Education is an essential component of the response to climate change. To help young people understand the impact of global warming and address changes their attitudes and behavior, encouraging and helping them to adapt to the trends with regard to climate change.
Through its climate change education for sustainable development, UNESCO aims to make education more central part of the climate change and visible from the international response to climate change. Objectives, planned to help people understand the impact of global warming today and increase the "climate literacy" among young people. This is done by strengthening the national capacity to provide quality education to climate change; promoting innovative teaching methods to integrate climate change education in schools and to raise awareness about climate change, as well as improving planned through media, networks and partnerships are informal.
There is a strong argument for human rights and a strong argument for achieving gender equality in education. Are available for investments with high returns. When girls are educated, livelihoods are improved, education is valued and responsibility are improved. In most countries, however, as a result of profound inequalities, unequal access to and achievement in education.
Although the primary global expansion has led to greater gender parity, there are too many girls and women are still excluded from training. 28 countries have failed to do gender parity by the year 2010. The problem of getting all the girls at the school include advocacy, legislation, curricula, teacher training, skills and lifelong learning.
UNESCO's work provides a comprehensive quality education, particularly with regard to the approach of the learning environment and successful results. The organization also leads efforts to increase women's skills: human rights and the key to improve livelihoods, child and maternal health, as well as access to education for girls, both in the community and outside of school.
All movement (EFA) is a general commitment to provide quality basic education for all children, young people and adults. Education forum (Dakar, 2000), 164 Governments pledged to achieve education for all and identified six goals by 2015. Governments, development agencies, civil society and the private sector are working together to achieve the objectives of education for all.

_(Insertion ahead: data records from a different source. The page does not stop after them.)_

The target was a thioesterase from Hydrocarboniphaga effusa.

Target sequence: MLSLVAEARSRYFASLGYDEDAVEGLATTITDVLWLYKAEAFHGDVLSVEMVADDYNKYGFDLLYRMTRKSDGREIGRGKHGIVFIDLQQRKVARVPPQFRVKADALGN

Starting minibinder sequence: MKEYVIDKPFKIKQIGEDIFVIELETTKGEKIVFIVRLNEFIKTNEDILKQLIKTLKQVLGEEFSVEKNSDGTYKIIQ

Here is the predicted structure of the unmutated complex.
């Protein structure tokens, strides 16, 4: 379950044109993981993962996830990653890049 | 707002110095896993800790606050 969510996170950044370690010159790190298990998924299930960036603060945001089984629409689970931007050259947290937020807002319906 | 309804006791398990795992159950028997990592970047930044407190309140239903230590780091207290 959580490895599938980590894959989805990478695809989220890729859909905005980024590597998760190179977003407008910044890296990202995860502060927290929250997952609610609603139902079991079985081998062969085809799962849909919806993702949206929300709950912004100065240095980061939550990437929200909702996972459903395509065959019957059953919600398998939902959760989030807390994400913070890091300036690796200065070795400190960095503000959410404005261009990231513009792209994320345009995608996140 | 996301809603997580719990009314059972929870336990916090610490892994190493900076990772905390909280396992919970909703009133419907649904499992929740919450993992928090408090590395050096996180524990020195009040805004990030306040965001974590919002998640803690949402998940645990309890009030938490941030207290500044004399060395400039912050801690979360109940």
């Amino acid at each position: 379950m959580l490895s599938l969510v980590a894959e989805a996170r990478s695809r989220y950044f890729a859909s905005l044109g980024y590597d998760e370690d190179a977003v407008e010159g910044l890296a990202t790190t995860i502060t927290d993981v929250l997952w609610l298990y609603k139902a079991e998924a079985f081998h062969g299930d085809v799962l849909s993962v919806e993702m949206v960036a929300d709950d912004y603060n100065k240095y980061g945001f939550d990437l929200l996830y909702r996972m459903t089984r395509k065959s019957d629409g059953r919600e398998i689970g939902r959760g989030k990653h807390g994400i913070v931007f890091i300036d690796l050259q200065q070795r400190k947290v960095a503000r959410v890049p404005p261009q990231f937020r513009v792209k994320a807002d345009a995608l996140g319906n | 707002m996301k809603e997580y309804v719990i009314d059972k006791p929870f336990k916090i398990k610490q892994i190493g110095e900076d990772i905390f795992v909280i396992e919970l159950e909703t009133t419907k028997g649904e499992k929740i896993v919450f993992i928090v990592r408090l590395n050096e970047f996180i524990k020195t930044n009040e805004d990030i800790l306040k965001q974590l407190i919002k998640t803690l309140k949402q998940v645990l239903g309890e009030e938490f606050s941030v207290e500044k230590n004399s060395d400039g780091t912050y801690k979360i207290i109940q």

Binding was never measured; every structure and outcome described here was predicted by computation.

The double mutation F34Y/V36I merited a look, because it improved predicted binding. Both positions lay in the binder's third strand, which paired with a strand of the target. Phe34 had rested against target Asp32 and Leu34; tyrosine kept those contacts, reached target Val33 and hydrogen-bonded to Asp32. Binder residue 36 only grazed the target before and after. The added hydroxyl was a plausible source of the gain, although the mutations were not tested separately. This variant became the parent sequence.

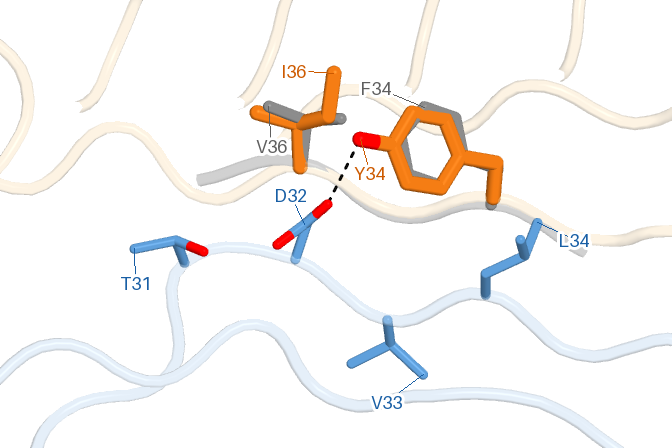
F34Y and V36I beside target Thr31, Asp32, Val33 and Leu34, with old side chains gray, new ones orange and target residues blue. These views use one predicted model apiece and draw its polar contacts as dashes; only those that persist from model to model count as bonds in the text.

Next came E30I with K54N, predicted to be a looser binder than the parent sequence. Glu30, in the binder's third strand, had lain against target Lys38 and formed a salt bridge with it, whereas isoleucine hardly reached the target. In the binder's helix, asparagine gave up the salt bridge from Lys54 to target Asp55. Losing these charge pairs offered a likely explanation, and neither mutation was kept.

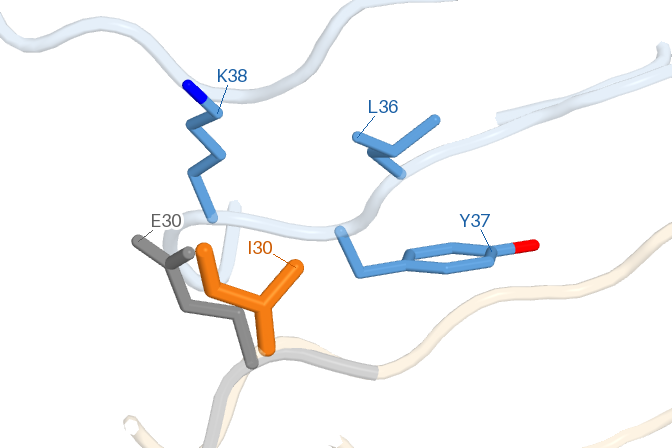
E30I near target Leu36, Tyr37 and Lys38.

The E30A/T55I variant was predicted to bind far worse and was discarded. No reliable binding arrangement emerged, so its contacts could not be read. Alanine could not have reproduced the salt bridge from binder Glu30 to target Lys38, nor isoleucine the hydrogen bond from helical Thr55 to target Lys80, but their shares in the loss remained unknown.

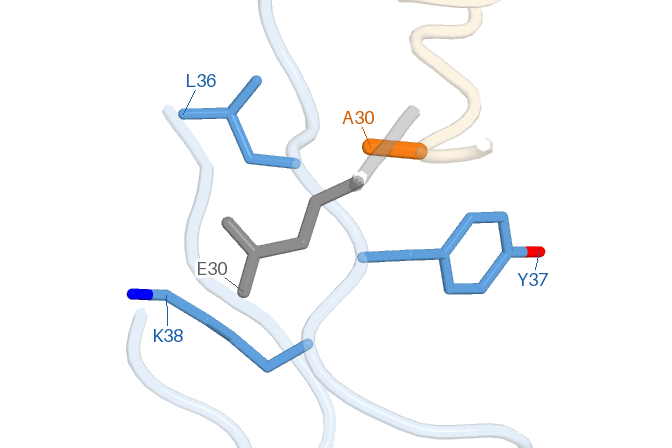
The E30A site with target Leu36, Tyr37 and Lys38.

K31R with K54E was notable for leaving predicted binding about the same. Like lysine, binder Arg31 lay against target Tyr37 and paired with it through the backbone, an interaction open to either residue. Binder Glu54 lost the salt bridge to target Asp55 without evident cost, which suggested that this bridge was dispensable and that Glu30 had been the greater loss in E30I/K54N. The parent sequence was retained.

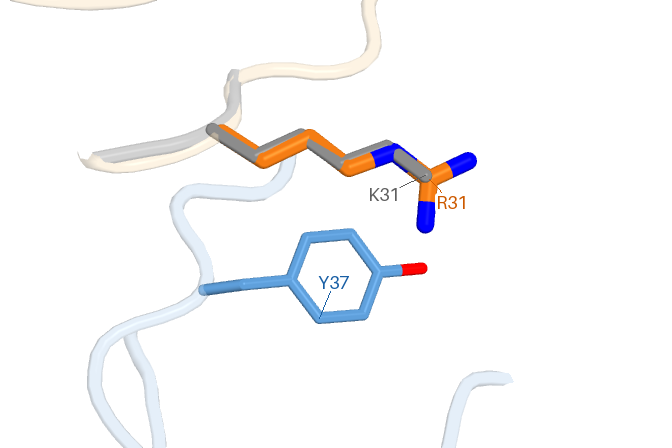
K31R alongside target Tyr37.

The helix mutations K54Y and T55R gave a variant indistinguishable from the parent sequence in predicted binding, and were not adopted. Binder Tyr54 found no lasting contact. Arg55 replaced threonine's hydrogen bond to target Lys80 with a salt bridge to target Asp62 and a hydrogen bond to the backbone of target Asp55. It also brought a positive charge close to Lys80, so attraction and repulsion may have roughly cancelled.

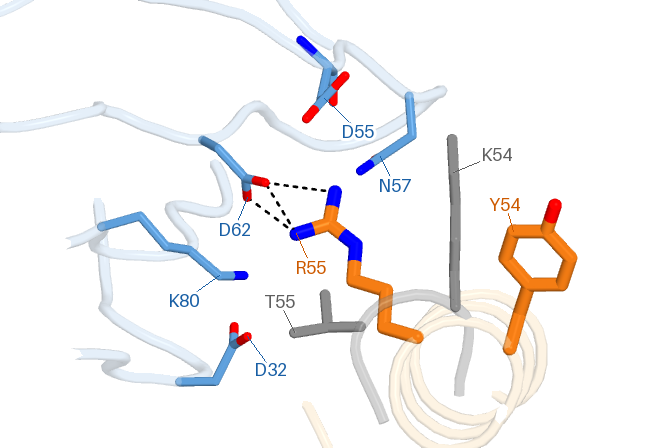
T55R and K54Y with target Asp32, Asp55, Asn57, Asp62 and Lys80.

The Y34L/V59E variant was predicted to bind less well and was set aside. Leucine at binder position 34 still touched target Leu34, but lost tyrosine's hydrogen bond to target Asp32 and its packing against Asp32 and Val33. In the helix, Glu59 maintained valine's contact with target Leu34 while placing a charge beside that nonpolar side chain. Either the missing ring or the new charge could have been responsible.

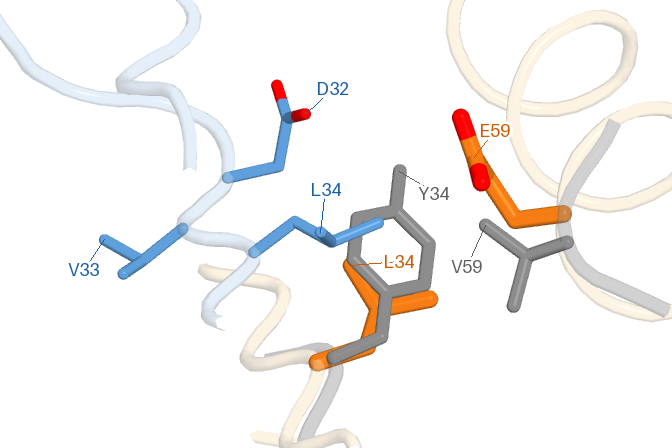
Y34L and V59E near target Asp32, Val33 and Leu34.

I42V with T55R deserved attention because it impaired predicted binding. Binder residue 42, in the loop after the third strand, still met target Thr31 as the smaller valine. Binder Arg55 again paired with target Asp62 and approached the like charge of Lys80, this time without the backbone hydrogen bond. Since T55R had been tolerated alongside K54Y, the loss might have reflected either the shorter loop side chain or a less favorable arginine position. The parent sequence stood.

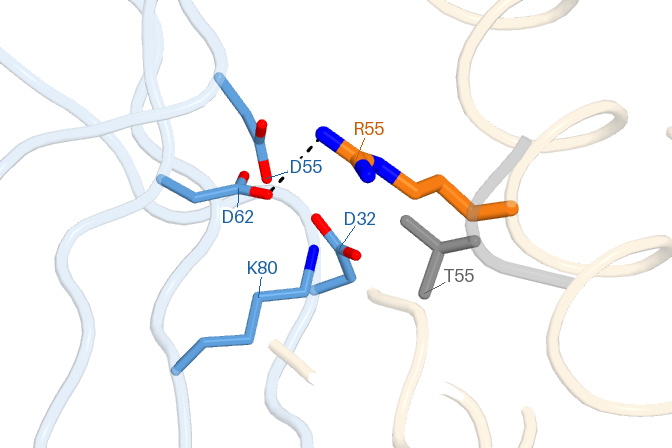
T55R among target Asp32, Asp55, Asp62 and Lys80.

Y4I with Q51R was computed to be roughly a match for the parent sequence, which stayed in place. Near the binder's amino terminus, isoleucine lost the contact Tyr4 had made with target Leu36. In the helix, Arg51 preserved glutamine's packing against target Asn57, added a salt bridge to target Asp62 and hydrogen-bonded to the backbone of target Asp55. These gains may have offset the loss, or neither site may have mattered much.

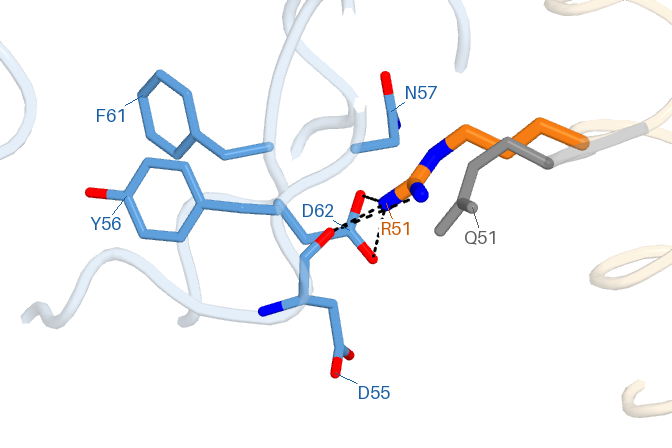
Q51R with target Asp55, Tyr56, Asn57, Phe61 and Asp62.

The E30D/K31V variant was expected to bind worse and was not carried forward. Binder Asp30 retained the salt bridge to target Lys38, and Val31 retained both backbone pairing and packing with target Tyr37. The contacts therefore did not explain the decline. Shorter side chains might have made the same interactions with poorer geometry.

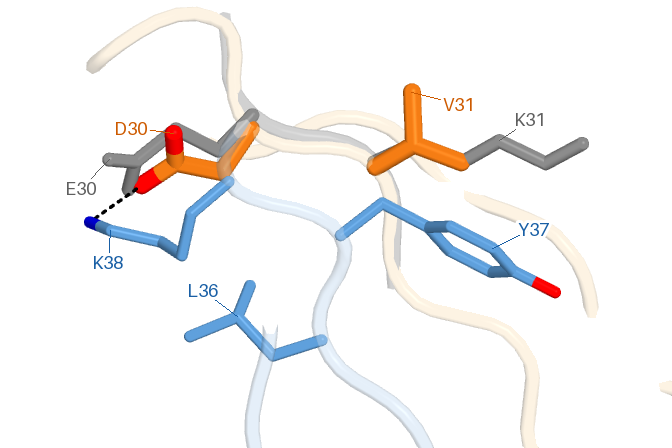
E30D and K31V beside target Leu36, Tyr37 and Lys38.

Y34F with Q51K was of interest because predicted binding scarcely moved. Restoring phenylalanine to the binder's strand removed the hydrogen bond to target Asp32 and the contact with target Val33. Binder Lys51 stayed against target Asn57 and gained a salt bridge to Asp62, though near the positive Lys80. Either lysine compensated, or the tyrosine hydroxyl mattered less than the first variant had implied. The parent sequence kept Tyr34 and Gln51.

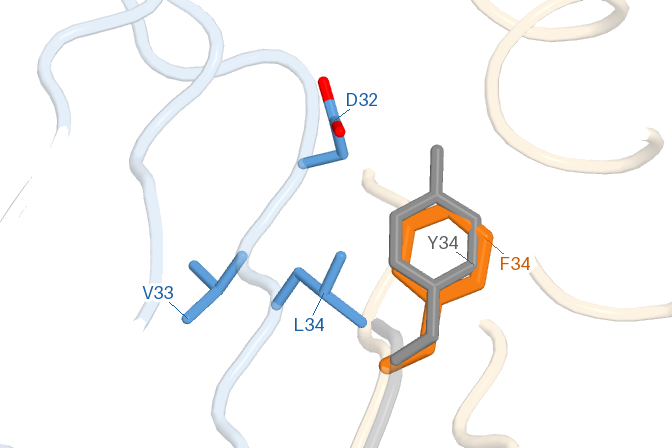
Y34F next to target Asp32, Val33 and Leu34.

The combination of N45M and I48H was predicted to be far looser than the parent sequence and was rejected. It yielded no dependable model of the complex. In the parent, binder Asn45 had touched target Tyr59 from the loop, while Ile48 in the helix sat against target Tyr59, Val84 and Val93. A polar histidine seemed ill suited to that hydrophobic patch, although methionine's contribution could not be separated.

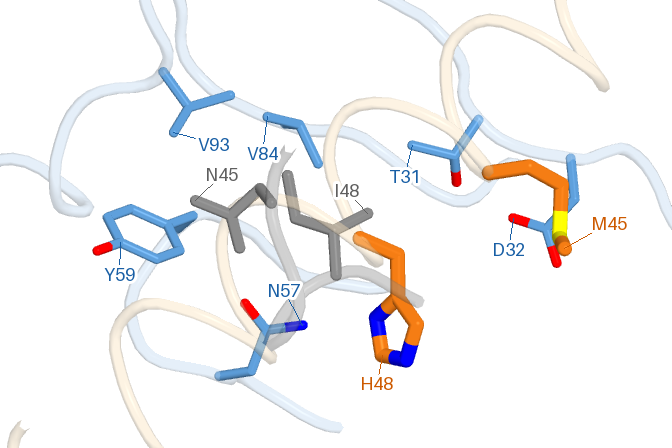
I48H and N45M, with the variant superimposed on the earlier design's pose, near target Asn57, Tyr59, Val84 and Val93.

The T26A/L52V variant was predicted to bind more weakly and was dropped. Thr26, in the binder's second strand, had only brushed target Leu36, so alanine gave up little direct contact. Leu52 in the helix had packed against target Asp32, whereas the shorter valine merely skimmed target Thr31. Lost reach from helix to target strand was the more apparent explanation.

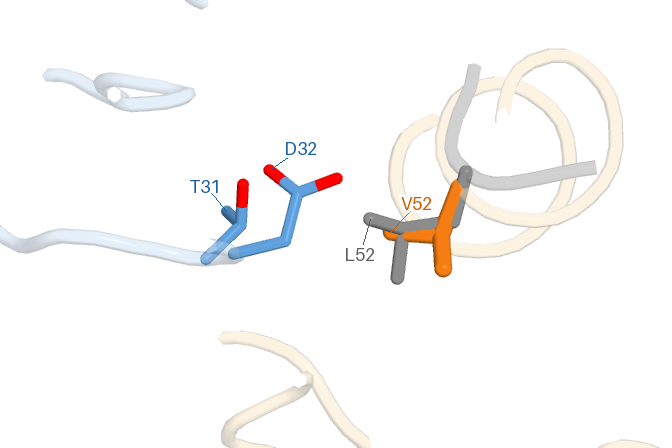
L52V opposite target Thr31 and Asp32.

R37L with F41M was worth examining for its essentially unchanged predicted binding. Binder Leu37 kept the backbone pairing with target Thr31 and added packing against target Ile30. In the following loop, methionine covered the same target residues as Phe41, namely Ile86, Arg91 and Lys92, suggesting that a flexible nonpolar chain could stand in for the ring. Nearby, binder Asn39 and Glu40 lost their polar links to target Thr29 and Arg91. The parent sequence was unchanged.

The Dakar Framework for action mandated UNESCO to coordinate, in cooperation with these partners, convener of the four Dakar forum (UNDP, UNFPA, UNICEF and the world bank). The head of the Agency, UNESCO focuses its activities in five key areas: political dialogue, monitoring, advocacy, mobilization of financial and development opportunities.
In order to sustain political commitment for education for all and to accelerate progress in objectives in 2015, UNESCO has developed a number of coordination mechanisms led by the international coordination of UNESCO's education for all.